Imagine your reader, not your professor

Student writing on a notepad

While it is true your lecturer/tutor/professor will actually read your paper, these people are markers. Markers judge how well yours and your classmates' papers communicate to an intelligent but slightly less informed reader. Markers would ideally like their students to write papers in as few words as possible but being clear is so much more important than writing a short paper. Write for a reader, not a marker, and this should help make your writing clearer.

Imagining such a reader can be complicated when writing academically for Science, Technology, Engineering, Maths, or Medicine (STEMM) subjects. These topics are complex and require clear logical reader-friendly explanations and definitions. Even with a clear imagined reader in mind, you need to be very clear and explicit about the destination of your paper. Sections, paragraphs and sentences should logically build toward such destinations and signpost them in advance.

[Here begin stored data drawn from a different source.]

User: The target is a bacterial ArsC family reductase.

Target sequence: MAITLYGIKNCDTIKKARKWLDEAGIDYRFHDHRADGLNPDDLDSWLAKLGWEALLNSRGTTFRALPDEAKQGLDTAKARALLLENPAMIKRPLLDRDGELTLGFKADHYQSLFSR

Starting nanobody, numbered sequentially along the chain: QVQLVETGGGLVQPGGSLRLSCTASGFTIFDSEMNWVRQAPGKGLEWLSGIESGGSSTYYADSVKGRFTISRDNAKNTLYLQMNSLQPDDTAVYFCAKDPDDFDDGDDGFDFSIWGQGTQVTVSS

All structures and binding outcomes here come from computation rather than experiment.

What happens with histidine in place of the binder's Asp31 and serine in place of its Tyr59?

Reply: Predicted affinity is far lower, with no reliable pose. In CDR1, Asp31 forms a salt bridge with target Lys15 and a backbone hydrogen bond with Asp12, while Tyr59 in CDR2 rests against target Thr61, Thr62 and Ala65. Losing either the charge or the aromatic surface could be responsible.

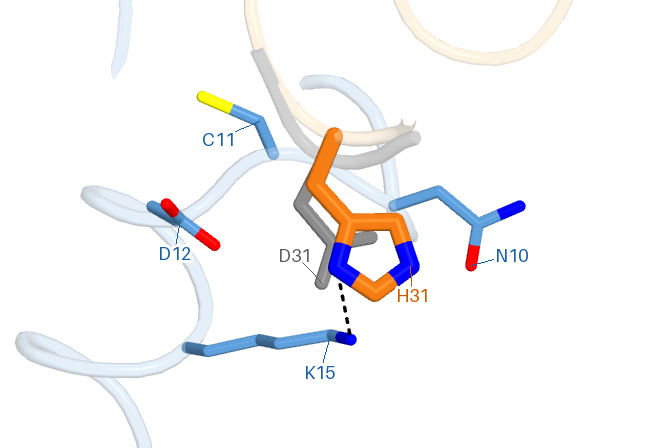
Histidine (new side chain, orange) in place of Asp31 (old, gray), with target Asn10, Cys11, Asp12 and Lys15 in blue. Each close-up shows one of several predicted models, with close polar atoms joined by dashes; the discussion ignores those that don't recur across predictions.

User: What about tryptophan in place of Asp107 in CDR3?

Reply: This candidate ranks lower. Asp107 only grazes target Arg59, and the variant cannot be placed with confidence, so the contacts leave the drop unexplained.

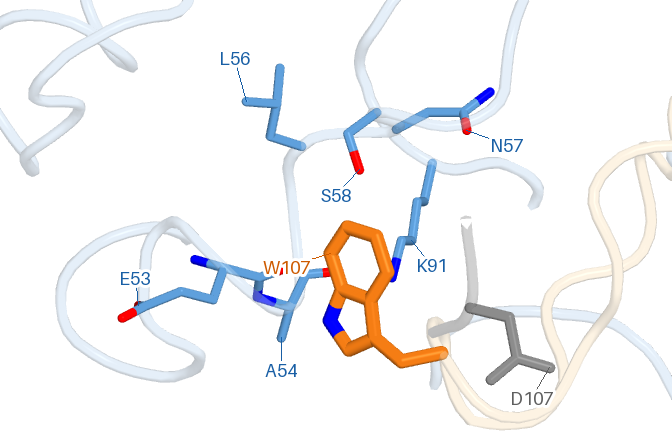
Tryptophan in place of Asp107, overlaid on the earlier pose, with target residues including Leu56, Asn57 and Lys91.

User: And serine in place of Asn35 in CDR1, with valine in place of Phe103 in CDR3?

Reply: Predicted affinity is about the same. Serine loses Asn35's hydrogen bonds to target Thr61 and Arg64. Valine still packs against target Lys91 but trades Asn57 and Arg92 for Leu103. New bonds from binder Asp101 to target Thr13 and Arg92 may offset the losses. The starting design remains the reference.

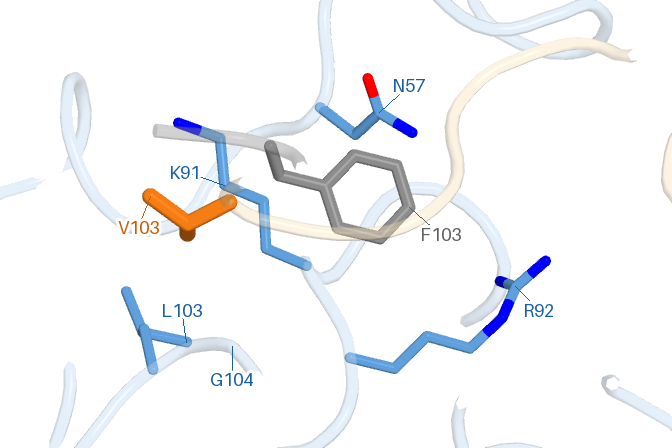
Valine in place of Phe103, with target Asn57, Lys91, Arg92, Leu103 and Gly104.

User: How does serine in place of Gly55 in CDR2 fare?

Your STEMM writing requires a clearly communicated destination

For example, if you know that the final sentence of a section is going to be:

"The aim of this  new experiment is to test the  effectiveness of  X in  situation Y."

Then before arriving here the reader will need to learn what X is, what situation Y is, and how this new experiment differs from old experiments to test X's effectiveness. Writing a section of a paper like this requires planning and editing as you work backwards to build the clear and logical steps to reach this sentence/destination. Both planning and editing take considerable amounts of time in addition to the drafting.

Give clear indications of what is coming

When drafting, your writing should be reader-friendly; it should give clear indications to the reader what the following sections, paragraphs and often the remaining parts of the sentences will be about. Below are some phrases which demonstrate ways writers give clear indications:

"In order to accomplish X, two types of samples were characterised in this work. We now consider the connection between B and C. To address this question, we used tool J, which is composed of … There are several alternatives to this approach. The difficulty of obtaining a reliable model has been well documented."

With each of the examples above, the reader should have a good indication of what is going to follow. There shouldn't be any surprises as they read their way to the next destination.

Precision can make writing simpler

Academic STEMM writing requires precision and such precision can make the writing easier. There is no great need for you to find different ways to say the same thing. In STEMM writing, new and different names for the important nouns or adjectives or verbs are likely to confuse your reader. Your reader needs to know if something is new or has been mentioned before. Replacing a noun with a new noun without signposting this change is not reader-friendly.